Segment Start: Listed records

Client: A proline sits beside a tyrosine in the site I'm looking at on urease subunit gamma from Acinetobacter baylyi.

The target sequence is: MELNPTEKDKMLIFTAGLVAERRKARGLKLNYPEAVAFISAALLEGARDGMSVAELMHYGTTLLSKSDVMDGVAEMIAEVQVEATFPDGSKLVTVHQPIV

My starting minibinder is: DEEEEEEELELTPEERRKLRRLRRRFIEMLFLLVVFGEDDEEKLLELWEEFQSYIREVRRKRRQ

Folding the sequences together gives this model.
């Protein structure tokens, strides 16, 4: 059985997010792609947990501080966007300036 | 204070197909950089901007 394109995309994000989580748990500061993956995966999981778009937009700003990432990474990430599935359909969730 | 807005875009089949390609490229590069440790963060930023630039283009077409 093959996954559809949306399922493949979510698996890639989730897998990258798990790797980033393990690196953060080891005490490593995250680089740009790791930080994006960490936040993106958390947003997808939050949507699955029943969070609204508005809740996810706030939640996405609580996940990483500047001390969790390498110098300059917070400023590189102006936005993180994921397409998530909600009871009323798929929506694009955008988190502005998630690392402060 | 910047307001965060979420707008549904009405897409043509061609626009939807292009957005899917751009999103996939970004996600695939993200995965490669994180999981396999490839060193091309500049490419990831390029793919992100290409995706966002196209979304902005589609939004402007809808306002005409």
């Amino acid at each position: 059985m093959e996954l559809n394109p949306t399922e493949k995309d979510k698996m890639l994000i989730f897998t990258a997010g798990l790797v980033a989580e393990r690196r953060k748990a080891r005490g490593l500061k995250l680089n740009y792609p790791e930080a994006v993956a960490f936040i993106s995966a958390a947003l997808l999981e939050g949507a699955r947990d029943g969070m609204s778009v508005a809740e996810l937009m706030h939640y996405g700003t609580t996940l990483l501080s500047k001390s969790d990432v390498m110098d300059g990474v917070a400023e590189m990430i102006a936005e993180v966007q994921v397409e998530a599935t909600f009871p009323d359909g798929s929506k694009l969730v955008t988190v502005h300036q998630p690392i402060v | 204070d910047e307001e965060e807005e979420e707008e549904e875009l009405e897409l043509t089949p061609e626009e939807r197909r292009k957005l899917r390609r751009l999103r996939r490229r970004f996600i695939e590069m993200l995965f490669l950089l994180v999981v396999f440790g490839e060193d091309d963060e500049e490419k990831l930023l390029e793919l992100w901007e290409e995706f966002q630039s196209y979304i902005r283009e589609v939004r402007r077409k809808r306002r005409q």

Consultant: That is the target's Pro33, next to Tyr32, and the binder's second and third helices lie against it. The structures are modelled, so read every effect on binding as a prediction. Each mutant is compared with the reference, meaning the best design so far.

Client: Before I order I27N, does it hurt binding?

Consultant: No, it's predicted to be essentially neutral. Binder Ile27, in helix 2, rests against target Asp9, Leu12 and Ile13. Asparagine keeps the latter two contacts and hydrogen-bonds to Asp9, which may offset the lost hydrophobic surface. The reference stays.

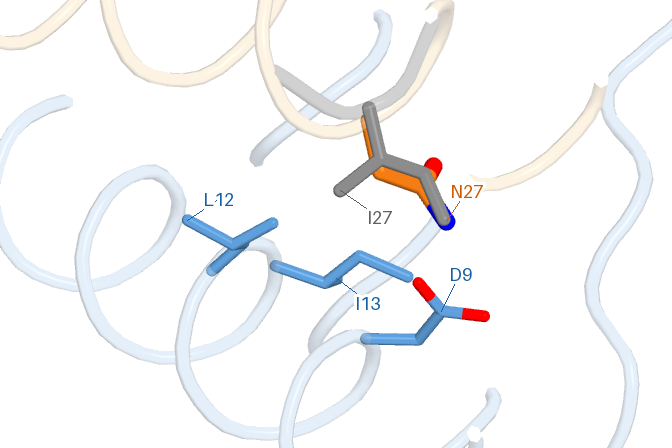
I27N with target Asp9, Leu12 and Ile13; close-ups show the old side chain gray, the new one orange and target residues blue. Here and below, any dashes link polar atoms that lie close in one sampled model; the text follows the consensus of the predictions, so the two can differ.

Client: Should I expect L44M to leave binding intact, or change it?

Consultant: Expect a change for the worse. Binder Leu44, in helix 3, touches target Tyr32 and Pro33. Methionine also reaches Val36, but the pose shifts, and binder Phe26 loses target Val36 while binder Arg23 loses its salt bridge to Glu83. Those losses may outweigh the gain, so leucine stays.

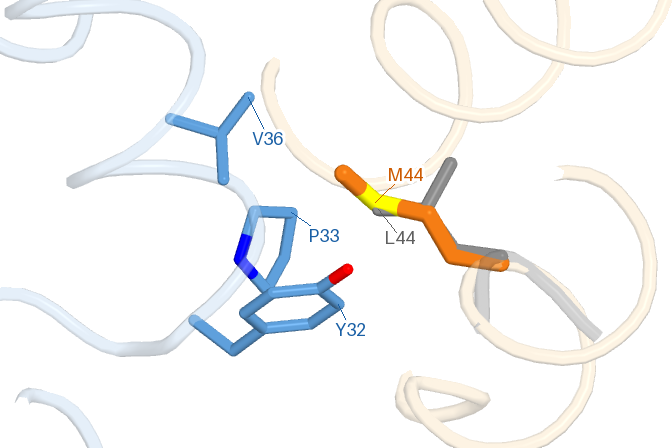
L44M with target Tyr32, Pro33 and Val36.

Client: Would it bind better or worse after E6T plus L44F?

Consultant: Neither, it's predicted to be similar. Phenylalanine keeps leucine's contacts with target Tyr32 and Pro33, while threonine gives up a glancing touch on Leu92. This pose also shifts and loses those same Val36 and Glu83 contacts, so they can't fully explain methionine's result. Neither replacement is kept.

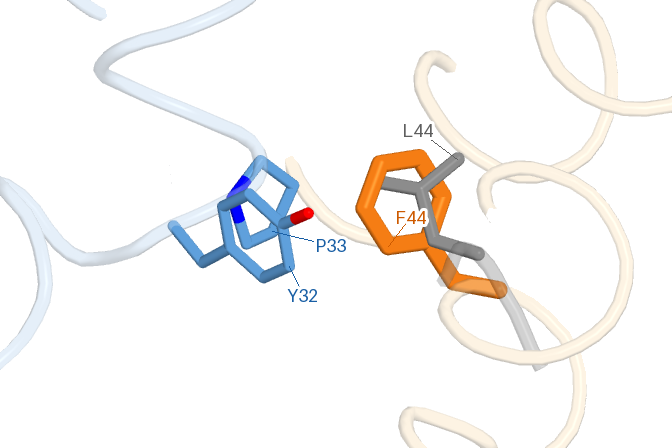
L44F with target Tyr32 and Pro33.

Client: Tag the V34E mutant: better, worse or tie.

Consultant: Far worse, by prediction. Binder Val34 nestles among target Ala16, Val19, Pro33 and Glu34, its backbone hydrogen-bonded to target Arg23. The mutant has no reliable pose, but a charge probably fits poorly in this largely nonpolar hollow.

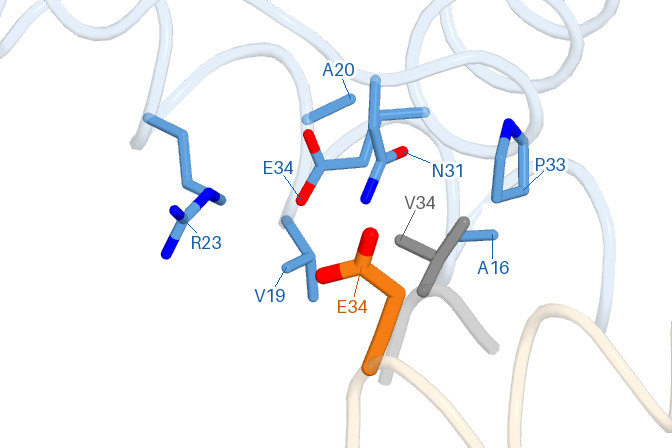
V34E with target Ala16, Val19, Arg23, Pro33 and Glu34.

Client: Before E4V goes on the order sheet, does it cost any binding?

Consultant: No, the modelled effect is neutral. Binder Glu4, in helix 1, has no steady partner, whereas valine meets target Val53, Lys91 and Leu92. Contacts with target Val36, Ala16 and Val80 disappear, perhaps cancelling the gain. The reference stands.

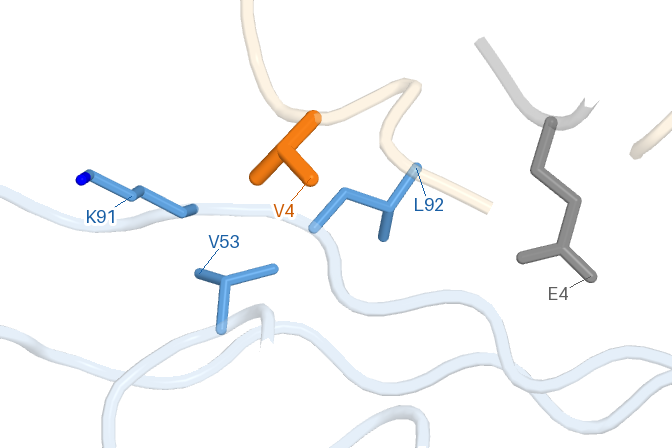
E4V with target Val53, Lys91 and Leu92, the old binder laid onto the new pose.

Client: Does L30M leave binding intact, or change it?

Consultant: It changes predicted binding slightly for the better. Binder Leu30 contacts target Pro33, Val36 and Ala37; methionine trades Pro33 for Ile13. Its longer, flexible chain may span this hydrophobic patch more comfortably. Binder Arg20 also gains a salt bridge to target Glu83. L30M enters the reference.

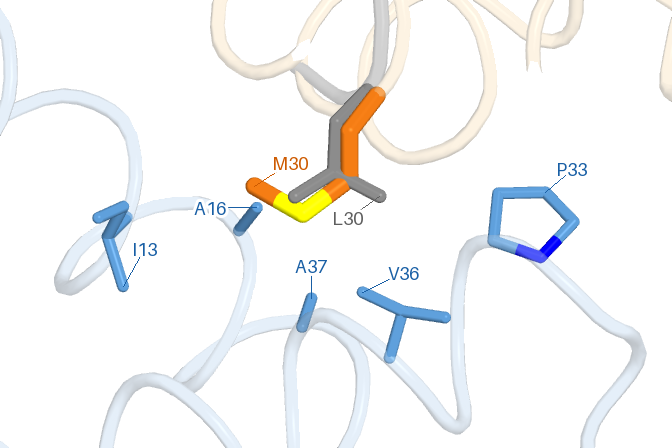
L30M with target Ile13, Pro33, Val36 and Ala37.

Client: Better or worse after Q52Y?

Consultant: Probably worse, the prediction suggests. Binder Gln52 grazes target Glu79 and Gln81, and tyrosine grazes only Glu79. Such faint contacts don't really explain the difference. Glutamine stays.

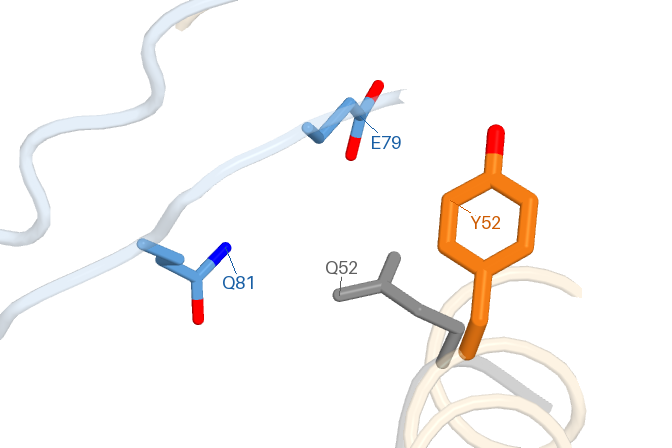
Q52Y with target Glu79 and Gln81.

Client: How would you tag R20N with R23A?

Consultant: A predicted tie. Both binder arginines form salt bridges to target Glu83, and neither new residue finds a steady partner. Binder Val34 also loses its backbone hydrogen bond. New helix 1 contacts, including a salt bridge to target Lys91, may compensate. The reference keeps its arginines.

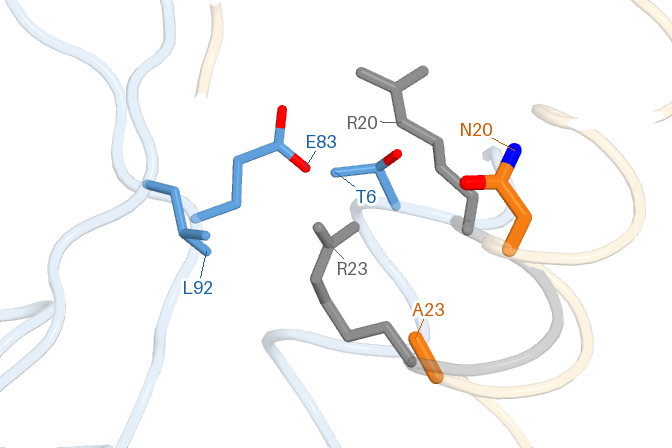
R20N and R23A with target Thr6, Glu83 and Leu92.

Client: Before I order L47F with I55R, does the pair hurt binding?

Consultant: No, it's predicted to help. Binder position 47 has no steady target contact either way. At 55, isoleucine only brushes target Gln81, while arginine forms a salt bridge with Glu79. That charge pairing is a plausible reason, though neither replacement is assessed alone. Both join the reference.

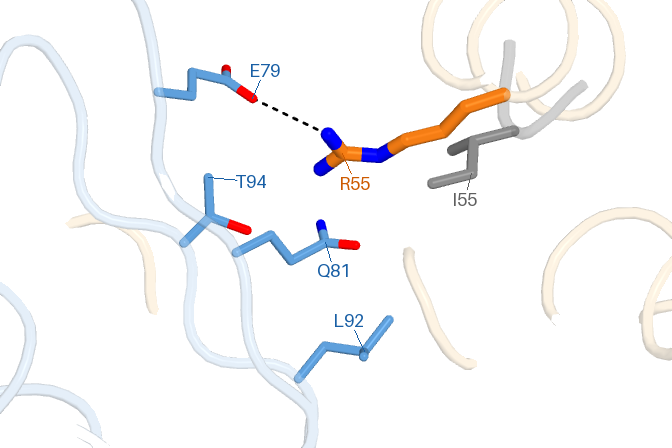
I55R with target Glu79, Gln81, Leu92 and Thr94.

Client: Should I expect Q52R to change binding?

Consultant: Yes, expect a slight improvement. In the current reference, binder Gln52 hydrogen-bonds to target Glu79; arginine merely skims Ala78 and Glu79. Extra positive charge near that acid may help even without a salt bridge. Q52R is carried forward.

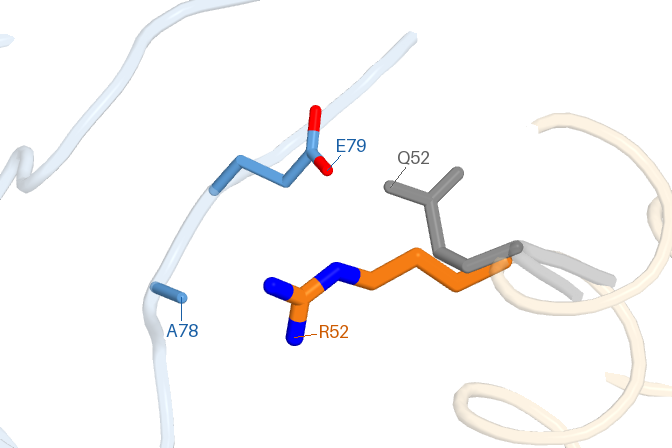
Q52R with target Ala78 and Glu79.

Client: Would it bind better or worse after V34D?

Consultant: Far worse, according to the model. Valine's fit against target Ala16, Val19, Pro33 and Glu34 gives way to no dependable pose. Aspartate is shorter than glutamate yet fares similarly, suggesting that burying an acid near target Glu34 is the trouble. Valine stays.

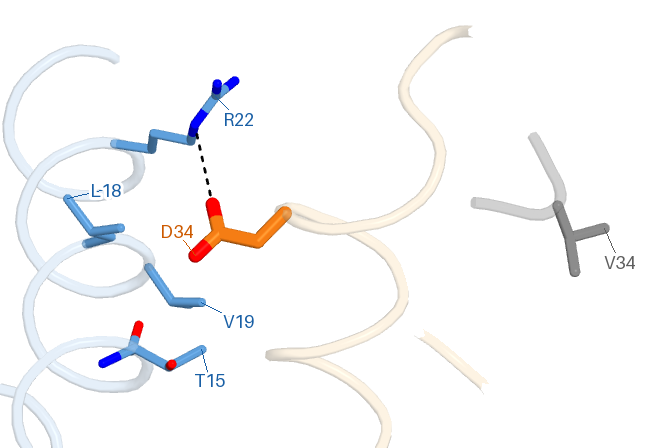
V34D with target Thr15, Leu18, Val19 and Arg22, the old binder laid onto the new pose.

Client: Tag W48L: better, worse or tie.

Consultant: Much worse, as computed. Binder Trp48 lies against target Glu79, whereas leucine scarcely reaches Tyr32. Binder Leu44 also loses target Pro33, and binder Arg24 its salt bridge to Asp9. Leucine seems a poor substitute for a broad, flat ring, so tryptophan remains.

Segment End: Listed records

Instructions for the task:
How many of the lines in the records include the string "hydrogen"? Reply with the number alone.

Solution for this exercise:
4